__Task description__:
Go line by line through the records below. Copy whichever lines contain the string "affinity".
^^^^^^^^
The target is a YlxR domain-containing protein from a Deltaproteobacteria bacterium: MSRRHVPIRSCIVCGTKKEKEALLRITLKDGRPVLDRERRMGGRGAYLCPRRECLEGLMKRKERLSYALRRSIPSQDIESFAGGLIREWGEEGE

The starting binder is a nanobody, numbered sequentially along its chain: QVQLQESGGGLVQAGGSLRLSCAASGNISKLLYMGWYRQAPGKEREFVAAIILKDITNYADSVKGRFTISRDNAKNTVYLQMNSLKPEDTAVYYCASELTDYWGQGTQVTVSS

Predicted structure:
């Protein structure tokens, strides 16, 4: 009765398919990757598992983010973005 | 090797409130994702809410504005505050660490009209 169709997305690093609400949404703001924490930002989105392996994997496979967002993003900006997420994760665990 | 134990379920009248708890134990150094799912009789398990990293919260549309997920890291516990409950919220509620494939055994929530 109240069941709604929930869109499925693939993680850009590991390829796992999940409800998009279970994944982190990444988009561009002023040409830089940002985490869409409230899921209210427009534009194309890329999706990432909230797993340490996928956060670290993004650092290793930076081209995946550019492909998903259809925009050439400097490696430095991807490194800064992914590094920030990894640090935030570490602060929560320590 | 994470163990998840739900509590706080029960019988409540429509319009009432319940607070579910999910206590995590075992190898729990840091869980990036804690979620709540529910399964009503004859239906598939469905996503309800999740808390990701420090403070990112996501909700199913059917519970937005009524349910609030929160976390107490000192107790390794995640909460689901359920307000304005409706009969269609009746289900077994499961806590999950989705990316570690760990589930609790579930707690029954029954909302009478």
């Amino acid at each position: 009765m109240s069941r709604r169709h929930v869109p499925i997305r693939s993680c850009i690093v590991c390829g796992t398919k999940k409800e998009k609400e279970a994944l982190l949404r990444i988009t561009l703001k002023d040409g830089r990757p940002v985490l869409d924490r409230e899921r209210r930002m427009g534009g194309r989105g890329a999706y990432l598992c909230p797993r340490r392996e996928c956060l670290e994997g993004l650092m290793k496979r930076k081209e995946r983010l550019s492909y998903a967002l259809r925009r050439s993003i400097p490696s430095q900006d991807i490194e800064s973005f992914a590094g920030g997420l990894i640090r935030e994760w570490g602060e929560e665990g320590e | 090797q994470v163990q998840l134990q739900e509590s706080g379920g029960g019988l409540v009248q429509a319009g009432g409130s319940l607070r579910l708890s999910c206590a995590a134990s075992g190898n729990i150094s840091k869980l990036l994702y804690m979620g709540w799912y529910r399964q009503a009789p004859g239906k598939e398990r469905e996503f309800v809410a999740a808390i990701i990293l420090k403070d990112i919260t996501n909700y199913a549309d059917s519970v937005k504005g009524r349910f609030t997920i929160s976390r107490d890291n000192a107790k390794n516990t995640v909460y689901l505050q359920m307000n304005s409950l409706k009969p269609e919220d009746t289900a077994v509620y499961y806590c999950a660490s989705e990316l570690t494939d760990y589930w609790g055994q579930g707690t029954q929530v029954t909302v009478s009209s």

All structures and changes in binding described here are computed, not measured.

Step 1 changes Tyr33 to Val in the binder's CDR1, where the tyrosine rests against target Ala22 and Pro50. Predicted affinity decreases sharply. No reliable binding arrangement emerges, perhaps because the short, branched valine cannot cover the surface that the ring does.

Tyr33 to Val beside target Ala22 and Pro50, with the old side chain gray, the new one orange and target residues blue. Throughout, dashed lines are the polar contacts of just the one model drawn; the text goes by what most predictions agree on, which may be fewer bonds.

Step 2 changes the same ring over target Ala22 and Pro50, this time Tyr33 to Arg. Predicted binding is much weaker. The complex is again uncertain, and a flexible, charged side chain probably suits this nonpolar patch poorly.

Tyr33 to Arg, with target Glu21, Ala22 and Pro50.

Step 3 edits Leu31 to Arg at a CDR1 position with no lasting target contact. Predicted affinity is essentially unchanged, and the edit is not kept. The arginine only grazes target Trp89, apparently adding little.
^^^^^^^^
__Result__:
Step 1 changes Tyr33 to Val in the binder's CDR1, where the tyrosine rests against target Ala22 and Pro50. Predicted affinity decreases sharply. No reliable binding arrangement emerges, perhaps because the short, branched valine cannot cover the surface that the ring does.
Step 3 edits Leu31 to Arg at a CDR1 position with no lasting target contact. Predicted affinity is essentially unchanged, and the edit is not kept. The arginine only grazes target Trp89, apparently adding little.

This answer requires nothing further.